Since being elected Speaker of the House we’ve become aware of how much of an evangelical nutcase Mike Johnson is, but the latest revelation just boggles the mind.

The expose, via Rolling Stone magazine, is that of at least last year Johnson and his then 17-year-old son monitored each other’s online porn activity in an effort to ensure neither was giving in to temptation.

Johnson bragged about using “Covenant Eyes”, the Christian-created software that is supposed to stop anyone who subscribes to if from browsing porn web sites or looking at questionable images.

WTF? I know evangelicals engage in many creepy behaviors, but this takes the cake. Since time immemorial teenagers have sought to satisfy their curiosity about sex by getting their hands on any sexual matter: Playboy and Penthouse magazines in the 60’s and 70’s, hardcore online sex videos in the digital age.

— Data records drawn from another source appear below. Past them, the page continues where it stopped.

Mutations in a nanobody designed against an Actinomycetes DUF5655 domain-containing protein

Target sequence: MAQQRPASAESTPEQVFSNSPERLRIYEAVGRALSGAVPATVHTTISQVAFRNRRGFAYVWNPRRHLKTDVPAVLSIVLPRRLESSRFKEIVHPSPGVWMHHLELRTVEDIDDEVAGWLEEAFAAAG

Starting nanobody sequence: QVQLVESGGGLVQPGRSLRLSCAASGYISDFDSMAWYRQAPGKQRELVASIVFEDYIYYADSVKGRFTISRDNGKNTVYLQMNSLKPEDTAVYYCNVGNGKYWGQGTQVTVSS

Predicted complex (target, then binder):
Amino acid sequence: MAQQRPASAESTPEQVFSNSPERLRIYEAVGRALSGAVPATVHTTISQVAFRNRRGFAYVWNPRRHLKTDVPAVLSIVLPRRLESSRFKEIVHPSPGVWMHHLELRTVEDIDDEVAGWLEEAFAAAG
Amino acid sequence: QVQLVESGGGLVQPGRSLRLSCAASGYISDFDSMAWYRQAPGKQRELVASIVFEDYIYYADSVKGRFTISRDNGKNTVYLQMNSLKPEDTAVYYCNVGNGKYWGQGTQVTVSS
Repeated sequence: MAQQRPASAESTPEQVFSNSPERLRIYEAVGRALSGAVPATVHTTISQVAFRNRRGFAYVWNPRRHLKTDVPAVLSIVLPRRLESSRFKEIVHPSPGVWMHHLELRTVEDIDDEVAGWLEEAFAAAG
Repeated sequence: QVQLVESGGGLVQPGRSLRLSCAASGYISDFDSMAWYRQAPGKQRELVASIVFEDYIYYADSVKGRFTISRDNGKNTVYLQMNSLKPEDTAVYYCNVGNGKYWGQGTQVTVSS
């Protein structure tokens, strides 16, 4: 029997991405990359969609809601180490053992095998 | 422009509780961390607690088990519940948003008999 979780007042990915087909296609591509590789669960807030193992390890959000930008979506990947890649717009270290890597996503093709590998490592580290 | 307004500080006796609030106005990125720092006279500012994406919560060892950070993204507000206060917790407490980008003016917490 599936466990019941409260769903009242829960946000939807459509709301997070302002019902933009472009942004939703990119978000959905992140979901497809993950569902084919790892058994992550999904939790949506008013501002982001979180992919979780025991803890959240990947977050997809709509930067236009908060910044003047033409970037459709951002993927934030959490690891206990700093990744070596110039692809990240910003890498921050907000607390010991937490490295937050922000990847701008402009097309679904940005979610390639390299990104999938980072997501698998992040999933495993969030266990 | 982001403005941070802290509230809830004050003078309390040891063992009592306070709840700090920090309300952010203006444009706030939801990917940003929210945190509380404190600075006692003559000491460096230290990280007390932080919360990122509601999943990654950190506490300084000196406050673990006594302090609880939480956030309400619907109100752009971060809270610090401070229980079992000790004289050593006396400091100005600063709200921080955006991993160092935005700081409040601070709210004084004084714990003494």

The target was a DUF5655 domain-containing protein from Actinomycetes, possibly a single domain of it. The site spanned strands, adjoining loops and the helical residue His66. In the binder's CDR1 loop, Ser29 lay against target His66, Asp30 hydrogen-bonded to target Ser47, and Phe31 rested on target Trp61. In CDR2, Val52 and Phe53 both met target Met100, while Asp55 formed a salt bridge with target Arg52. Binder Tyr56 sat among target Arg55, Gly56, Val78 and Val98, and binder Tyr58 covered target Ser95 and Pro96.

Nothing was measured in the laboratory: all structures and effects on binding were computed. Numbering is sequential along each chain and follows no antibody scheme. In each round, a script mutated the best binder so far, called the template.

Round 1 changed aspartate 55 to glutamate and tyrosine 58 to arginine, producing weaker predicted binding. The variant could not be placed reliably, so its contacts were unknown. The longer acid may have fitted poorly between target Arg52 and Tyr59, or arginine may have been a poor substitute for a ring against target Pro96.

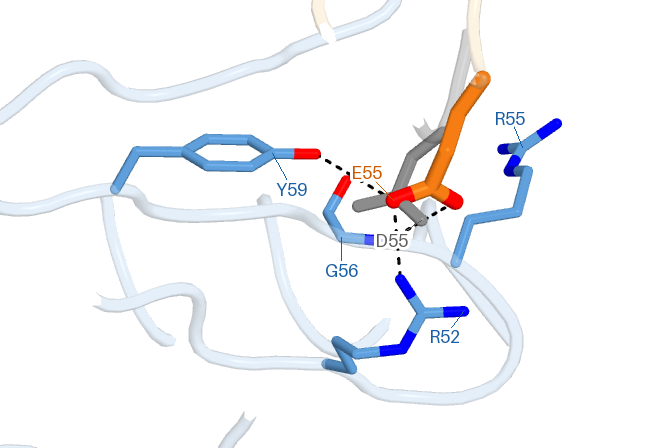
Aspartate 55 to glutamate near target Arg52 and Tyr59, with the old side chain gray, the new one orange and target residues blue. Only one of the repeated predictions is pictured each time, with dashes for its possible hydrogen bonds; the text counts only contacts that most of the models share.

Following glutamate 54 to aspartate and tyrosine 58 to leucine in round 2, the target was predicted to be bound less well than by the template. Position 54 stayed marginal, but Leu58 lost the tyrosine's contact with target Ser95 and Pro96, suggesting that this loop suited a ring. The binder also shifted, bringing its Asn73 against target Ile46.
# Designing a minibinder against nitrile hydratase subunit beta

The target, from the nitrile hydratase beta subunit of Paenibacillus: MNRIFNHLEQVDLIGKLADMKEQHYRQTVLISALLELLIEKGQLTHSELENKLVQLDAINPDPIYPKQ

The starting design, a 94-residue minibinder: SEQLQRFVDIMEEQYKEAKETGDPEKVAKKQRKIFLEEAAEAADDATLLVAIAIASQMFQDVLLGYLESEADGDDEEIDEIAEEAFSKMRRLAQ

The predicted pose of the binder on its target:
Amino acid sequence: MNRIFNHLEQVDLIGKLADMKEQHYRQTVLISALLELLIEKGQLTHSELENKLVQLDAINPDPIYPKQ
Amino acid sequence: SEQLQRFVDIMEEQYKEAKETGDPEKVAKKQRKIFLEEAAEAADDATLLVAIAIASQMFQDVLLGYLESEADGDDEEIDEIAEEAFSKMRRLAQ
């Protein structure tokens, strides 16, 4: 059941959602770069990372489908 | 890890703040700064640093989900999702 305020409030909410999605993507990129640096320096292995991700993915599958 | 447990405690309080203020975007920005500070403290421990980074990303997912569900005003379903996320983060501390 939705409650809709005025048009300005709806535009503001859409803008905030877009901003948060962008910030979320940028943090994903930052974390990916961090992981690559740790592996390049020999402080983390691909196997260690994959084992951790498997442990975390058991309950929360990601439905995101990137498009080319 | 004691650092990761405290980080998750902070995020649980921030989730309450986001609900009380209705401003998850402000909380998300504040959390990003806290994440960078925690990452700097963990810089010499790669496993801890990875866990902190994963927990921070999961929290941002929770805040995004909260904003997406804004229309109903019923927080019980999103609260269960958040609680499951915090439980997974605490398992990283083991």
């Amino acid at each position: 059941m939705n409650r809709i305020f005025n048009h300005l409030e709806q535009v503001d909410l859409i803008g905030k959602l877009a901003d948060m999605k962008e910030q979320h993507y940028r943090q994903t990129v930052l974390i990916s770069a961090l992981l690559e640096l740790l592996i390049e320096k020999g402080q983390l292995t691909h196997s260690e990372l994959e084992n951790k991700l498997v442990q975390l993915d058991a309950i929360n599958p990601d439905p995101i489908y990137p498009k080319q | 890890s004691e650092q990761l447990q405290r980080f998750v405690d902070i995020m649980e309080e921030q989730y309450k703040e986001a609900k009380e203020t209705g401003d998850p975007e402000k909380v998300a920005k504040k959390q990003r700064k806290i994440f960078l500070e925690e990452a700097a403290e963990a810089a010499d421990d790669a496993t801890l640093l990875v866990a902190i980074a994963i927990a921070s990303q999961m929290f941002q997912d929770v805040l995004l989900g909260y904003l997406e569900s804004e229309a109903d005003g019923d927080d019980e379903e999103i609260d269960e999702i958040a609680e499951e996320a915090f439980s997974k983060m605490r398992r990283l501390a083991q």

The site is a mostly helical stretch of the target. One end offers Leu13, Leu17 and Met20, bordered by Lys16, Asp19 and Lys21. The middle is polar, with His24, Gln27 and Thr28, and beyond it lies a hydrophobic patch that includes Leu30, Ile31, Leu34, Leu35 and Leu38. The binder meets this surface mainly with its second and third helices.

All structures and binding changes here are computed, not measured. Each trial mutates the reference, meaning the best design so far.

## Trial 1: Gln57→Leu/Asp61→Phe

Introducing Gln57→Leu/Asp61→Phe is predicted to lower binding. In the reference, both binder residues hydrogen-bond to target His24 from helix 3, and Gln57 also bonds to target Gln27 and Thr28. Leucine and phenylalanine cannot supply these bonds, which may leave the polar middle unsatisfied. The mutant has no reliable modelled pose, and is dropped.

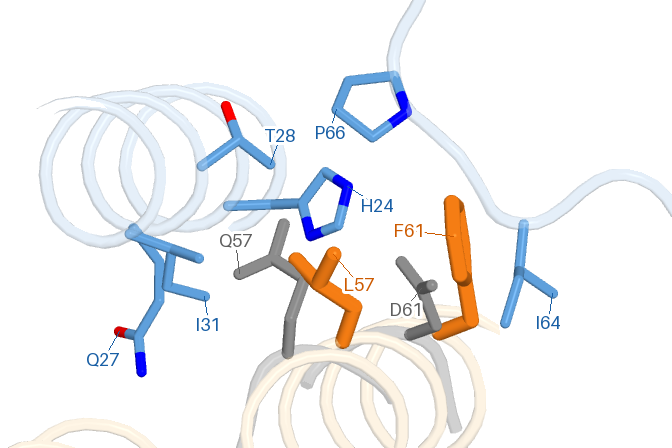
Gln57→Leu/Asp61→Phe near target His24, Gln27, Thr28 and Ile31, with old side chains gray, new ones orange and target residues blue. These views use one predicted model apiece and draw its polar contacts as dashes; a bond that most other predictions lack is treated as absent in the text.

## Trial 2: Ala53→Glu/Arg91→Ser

From tablets to laptops to cell phones, the average teen owns several digital devices that they can use to access the internet, including porn sites. A horny teenager can circumvent Covenant Eyes, or any other software designed to monitor online porn activity.

Johnson’s teen son may allow his dad to install Covenant Eyes on his primary laptop, and he won’t even try to disable it or render it useless, because he can always enjoy porn on his other devices.

A normal dad would tell his young son: I know you’re looking at porn, the temptation is just too great for a normal teen with raging hormones. The human body is beautiful, but just remember that most porn dehumanizes, objectifies and debases women by reducing them to body orifices.

Only an evangelical freak who is afraid of human sexuality would coerce his son to install Covenant Eyes on his computer so they can monitor each other’s porn activity.

WWJD? Jesus would tell Mike Johnson: Listen, you wanker! Stop bringing ridicule to the religion that bears my name! Keep your weird religious practices to yourself!